====== Data extract ======

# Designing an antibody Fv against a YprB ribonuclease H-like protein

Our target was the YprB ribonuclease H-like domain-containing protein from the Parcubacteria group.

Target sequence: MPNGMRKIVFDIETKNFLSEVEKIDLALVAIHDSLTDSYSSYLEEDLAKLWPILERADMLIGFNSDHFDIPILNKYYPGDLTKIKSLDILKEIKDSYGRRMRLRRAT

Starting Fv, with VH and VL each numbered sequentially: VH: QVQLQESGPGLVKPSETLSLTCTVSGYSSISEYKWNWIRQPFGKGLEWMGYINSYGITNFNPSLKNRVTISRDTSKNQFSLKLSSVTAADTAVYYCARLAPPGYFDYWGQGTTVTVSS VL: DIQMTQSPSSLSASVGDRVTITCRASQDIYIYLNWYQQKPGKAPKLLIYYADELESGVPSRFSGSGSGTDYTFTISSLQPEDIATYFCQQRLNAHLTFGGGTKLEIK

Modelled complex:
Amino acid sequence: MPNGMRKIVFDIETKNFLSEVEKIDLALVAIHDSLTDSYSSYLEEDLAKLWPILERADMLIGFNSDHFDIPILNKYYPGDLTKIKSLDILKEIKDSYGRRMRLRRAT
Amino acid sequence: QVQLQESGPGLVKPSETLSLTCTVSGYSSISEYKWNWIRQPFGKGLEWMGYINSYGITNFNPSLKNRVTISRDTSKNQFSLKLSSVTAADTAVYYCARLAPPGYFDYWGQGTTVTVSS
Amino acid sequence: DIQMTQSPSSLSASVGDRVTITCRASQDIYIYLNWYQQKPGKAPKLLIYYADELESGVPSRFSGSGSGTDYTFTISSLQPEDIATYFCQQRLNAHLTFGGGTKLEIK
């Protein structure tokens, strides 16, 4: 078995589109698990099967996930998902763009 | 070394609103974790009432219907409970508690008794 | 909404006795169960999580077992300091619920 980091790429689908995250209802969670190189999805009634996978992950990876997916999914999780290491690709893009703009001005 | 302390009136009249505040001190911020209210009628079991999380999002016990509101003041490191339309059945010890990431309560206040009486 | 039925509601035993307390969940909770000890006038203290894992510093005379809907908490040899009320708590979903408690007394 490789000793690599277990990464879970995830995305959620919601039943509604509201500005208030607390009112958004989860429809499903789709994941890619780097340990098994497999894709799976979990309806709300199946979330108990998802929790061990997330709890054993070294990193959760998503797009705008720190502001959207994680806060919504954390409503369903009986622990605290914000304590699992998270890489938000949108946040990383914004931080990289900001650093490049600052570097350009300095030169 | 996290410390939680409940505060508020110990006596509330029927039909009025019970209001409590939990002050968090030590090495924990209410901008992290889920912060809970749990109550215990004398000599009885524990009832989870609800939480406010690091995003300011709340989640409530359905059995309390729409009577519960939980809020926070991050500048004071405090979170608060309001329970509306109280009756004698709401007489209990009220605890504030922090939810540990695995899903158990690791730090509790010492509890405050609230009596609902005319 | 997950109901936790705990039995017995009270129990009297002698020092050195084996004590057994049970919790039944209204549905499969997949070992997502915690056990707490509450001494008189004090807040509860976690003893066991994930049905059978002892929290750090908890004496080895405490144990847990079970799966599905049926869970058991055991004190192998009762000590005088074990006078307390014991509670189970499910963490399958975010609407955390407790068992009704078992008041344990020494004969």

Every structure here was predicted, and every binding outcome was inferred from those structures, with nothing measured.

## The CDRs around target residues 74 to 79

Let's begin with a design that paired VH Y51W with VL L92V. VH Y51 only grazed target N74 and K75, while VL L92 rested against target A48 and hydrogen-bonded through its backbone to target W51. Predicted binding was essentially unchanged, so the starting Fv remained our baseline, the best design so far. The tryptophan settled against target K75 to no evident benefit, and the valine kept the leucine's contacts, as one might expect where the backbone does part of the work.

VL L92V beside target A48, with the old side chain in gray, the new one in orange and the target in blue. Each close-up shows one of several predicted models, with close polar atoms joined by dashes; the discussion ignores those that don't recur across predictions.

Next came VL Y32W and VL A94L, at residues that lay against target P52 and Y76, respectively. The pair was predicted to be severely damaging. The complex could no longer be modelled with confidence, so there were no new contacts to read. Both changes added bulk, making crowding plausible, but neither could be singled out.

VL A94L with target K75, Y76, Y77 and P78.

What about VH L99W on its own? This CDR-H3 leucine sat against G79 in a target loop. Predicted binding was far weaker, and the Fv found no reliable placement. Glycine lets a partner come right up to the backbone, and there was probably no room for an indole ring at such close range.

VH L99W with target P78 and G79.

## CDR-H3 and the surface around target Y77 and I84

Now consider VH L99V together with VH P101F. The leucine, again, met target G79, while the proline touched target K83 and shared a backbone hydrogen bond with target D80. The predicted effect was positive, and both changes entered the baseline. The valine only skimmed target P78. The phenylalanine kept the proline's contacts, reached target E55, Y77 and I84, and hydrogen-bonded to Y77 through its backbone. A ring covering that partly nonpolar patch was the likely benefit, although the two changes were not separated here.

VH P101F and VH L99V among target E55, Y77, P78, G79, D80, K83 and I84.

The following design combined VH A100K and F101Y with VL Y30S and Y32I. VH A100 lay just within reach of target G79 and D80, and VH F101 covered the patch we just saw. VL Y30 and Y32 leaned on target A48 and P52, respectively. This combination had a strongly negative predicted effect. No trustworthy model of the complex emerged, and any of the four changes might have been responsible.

======

:: Activity ::
Set down each line of the data precisely as it appears above.

:: Your response ::
# Designing an antibody Fv against a YprB ribonuclease H-like protein

Our target was the YprB ribonuclease H-like domain-containing protein from the Parcubacteria group.

Target sequence: MPNGMRKIVFDIETKNFLSEVEKIDLALVAIHDSLTDSYSSYLEEDLAKLWPILERADMLIGFNSDHFDIPILNKYYPGDLTKIKSLDILKEIKDSYGRRMRLRRAT

Starting Fv, with VH and VL each numbered sequentially: VH: QVQLQESGPGLVKPSETLSLTCTVSGYSSISEYKWNWIRQPFGKGLEWMGYINSYGITNFNPSLKNRVTISRDTSKNQFSLKLSSVTAADTAVYYCARLAPPGYFDYWGQGTTVTVSS VL: DIQMTQSPSSLSASVGDRVTITCRASQDIYIYLNWYQQKPGKAPKLLIYYADELESGVPSRFSGSGSGTDYTFTISSLQPEDIATYFCQQRLNAHLTFGGGTKLEIK

Modelled complex:
Amino acid sequence: MPNGMRKIVFDIETKNFLSEVEKIDLALVAIHDSLTDSYSSYLEEDLAKLWPILERADMLIGFNSDHFDIPILNKYYPGDLTKIKSLDILKEIKDSYGRRMRLRRAT
Amino acid sequence: QVQLQESGPGLVKPSETLSLTCTVSGYSSISEYKWNWIRQPFGKGLEWMGYINSYGITNFNPSLKNRVTISRDTSKNQFSLKLSSVTAADTAVYYCARLAPPGYFDYWGQGTTVTVSS
Amino acid sequence: DIQMTQSPSSLSASVGDRVTITCRASQDIYIYLNWYQQKPGKAPKLLIYYADELESGVPSRFSGSGSGTDYTFTISSLQPEDIATYFCQQRLNAHLTFGGGTKLEIK
């Protein structure tokens, strides 16, 4: 078995589109698990099967996930998902763009 | 070394609103974790009432219907409970508690008794 | 909404006795169960999580077992300091619920 980091790429689908995250209802969670190189999805009634996978992950990876997916999914999780290491690709893009703009001005 | 302390009136009249505040001190911020209210009628079991999380999002016990509101003041490191339309059945010890990431309560206040009486 | 039925509601035993307390969940909770000890006038203290894992510093005379809907908490040899009320708590979903408690007394 490789000793690599277990990464879970995830995305959620919601039943509604509201500005208030607390009112958004989860429809499903789709994941890619780097340990098994497999894709799976979990309806709300199946979330108990998802929790061990997330709890054993070294990193959760998503797009705008720190502001959207994680806060919504954390409503369903009986622990605290914000304590699992998270890489938000949108946040990383914004931080990289900001650093490049600052570097350009300095030169 | 996290410390939680409940505060508020110990006596509330029927039909009025019970209001409590939990002050968090030590090495924990209410901008992290889920912060809970749990109550215990004398000599009885524990009832989870609800939480406010690091995003300011709340989640409530359905059995309390729409009577519960939980809020926070991050500048004071405090979170608060309001329970509306109280009756004698709401007489209990009220605890504030922090939810540990695995899903158990690791730090509790010492509890405050609230009596609902005319 | 997950109901936790705990039995017995009270129990009297002698020092050195084996004590057994049970919790039944209204549905499969997949070992997502915690056990707490509450001494008189004090807040509860976690003893066991994930049905059978002892929290750090908890004496080895405490144990847990079970799966599905049926869970058991055991004190192998009762000590005088074990006078307390014991509670189970499910963490399958975010609407955390407790068992009704078992008041344990020494004969």

Every structure here was predicted, and every binding outcome was inferred from those structures, with nothing measured.

## The CDRs around target residues 74 to 79

Let's begin with a design that paired VH Y51W with VL L92V. VH Y51 only grazed target N74 and K75, while VL L92 rested against target A48 and hydrogen-bonded through its backbone to target W51. Predicted binding was essentially unchanged, so the starting Fv remained our baseline, the best design so far. The tryptophan settled against target K75 to no evident benefit, and the valine kept the leucine's contacts, as one might expect where the backbone does part of the work.

VL L92V beside target A48, with the old side chain in gray, the new one in orange and the target in blue. Each close-up shows one of several predicted models, with close polar atoms joined by dashes; the discussion ignores those that don't recur across predictions.

Next came VL Y32W and VL A94L, at residues that lay against target P52 and Y76, respectively. The pair was predicted to be severely damaging. The complex could no longer be modelled with confidence, so there were no new contacts to read. Both changes added bulk, making crowding plausible, but neither could be singled out.

VL A94L with target K75, Y76, Y77 and P78.

What about VH L99W on its own? This CDR-H3 leucine sat against G79 in a target loop. Predicted binding was far weaker, and the Fv found no reliable placement. Glycine lets a partner come right up to the backbone, and there was probably no room for an indole ring at such close range.

VH L99W with target P78 and G79.

## CDR-H3 and the surface around target Y77 and I84

Now consider VH L99V together with VH P101F. The leucine, again, met target G79, while the proline touched target K83 and shared a backbone hydrogen bond with target D80. The predicted effect was positive, and both changes entered the baseline. The valine only skimmed target P78. The phenylalanine kept the proline's contacts, reached target E55, Y77 and I84, and hydrogen-bonded to Y77 through its backbone. A ring covering that partly nonpolar patch was the likely benefit, although the two changes were not separated here.

VH P101F and VH L99V among target E55, Y77, P78, G79, D80, K83 and I84.

The following design combined VH A100K and F101Y with VL Y30S and Y32I. VH A100 lay just within reach of target G79 and D80, and VH F101 covered the patch we just saw. VL Y30 and Y32 leaned on target A48 and P52, respectively. This combination had a strongly negative predicted effect. No trustworthy model of the complex emerged, and any of the four changes might have been responsible.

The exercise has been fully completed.